Mixed emotions for Cuala’s Kerry fans

Tomorrow morning, a dozen or so of Darragh O’Connell’s closest friends and family will leave Abbeydorney in Kerry and point their cars towards Carlow.

Mixed emotions for Cuala’s Kerry fans

Later on in Abbeydorney’s clubhouse bar, a much bigger crowd again will assemble to watch TG4’s live coverage of the Leinster club hurling final between Cuala and Oulart-The Ballagh.

O’Connell, of course, is the former Abbeydorney and Kerry player now plying his trade with south-Dublin club Cuala, and doing very well for himself indeed.

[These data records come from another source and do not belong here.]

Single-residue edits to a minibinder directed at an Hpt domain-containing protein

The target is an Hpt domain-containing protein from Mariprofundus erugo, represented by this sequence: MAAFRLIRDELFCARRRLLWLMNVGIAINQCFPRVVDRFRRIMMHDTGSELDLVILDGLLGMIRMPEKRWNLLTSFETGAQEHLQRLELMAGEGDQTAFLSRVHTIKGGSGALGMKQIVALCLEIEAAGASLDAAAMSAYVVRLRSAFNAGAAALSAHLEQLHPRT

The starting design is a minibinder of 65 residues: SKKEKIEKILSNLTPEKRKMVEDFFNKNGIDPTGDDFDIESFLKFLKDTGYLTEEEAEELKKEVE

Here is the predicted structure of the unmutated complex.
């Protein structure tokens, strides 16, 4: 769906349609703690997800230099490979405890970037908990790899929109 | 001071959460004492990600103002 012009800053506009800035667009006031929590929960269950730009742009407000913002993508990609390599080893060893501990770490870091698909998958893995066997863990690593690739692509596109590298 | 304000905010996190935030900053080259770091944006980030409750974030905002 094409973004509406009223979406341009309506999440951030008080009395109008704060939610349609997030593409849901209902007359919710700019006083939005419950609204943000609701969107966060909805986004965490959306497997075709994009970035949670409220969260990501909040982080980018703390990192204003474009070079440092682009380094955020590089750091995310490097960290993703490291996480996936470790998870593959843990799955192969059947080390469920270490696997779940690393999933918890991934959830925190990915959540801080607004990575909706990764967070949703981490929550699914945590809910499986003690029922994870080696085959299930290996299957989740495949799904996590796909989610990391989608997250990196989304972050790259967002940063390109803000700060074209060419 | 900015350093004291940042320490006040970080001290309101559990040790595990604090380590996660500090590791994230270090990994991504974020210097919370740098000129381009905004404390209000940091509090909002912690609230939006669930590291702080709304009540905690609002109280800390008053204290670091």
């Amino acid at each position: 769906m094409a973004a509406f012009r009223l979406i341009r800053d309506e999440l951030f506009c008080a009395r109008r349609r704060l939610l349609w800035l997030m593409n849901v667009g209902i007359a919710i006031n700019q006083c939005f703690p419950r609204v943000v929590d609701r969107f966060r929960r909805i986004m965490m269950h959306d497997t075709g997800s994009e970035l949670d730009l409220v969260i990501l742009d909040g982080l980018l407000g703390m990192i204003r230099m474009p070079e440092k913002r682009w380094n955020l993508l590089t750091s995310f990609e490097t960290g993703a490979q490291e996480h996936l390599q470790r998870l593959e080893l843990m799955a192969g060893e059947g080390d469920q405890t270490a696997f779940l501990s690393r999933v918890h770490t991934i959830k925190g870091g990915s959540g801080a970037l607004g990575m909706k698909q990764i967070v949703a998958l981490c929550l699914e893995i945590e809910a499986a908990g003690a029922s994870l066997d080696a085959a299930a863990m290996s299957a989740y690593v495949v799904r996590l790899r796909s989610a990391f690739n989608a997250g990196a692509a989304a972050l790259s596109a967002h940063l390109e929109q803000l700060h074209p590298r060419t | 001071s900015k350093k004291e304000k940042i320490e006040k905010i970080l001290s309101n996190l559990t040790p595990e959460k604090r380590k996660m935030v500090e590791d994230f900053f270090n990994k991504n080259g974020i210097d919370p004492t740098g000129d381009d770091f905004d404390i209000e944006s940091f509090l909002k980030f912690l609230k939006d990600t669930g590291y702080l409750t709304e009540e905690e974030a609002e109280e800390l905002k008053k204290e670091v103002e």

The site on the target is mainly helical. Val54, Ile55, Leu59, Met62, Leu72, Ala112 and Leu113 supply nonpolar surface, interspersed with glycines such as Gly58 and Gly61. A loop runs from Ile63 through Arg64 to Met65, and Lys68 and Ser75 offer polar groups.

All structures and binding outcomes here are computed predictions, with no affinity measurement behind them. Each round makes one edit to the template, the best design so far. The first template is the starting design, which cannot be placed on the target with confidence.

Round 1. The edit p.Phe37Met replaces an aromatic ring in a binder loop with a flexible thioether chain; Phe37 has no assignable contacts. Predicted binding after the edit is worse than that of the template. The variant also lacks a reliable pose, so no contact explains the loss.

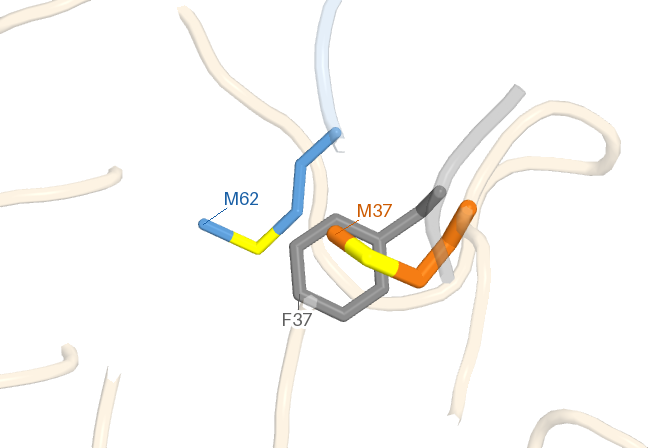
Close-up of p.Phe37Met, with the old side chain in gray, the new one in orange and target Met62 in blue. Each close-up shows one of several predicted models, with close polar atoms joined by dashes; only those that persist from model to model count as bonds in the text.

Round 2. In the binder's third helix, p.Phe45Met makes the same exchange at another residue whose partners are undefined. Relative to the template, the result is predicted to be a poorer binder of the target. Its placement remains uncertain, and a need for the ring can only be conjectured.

He has played a central role in the club’s breakthrough 2015 season that has yielded a first county title in 21 years and a first provincial final place in 26. In the county final, he clipped over three points from midfield and made the scoresheet again in the Leinster championship wins over Coolderry and Clara, the Offaly and Kilkenny champions.

All of which has both pleased and frustrated those whom O’Connell left behind in Abbeydorney. Club spokesman Gerry Doyle believes more could have been done to keep one of the county’s great hurling talents at home in Kerry.

“Darragh was a fabulous hurler for Kerry as well as ourselves and there should have been a little bit more respect shown to him,” said Doyle. “A lot more could have been done for a player who was one of our stars.

“Imagine if it happened in Cork or Limerick, they’d have moved mountains to keep a hurler of Darragh’s calibre in the county. That would be my feeling on it.”

O’Connell spoke earlier in the week about his exact circumstances. He is a teacher in an Irish school in Greystones in Co Wicklow and after a number of years commuting back and forth for club and county sessions, he simply couldn’t do it any longer. Doyle doesn’t say it but the suggestion appears to be that a teaching post in Co Kerry would have solved O’Connell’s problem.

And, in truth, there are plenty of top inter-county players around the country who have ‘helpfully’ found employment in local schools.

Either way, the deed has been done now and O’Connell is simply going about the business of representing a new club and county in Dublin. Doyle said Abbeydorney will take plenty of pride if one of their one becomes a Leinster club medallist tomorrow. “Absolutely because we have watched him growing up, learning all the skills of the game,” said Doyle.

“Our secretary Timmy Weir, coached him so everyone is very proud of what he’s done and don’t forget he’s still only 24, he’s got a big future ahead of him.”

Doyle happily reported that O’Connell’s departure for work in Dublin, hardly a new phenomenon to a rural club in Kerry, has been an isolated case. “Touch wood, we’ll have the same panel ready to go again next year,” said Doyle.

“I remember when Abbeydorney got to the county final in 2005, two years later 13 of that panel were gone, in Australia, but thanks be to god that seems to be stabilising a bit. We were shattered when Darragh told us he was leaving but we understood his reasons. He’s teaching above in Greystones and it’s a huge journey down and back. When he was doing it, he never missed a session.”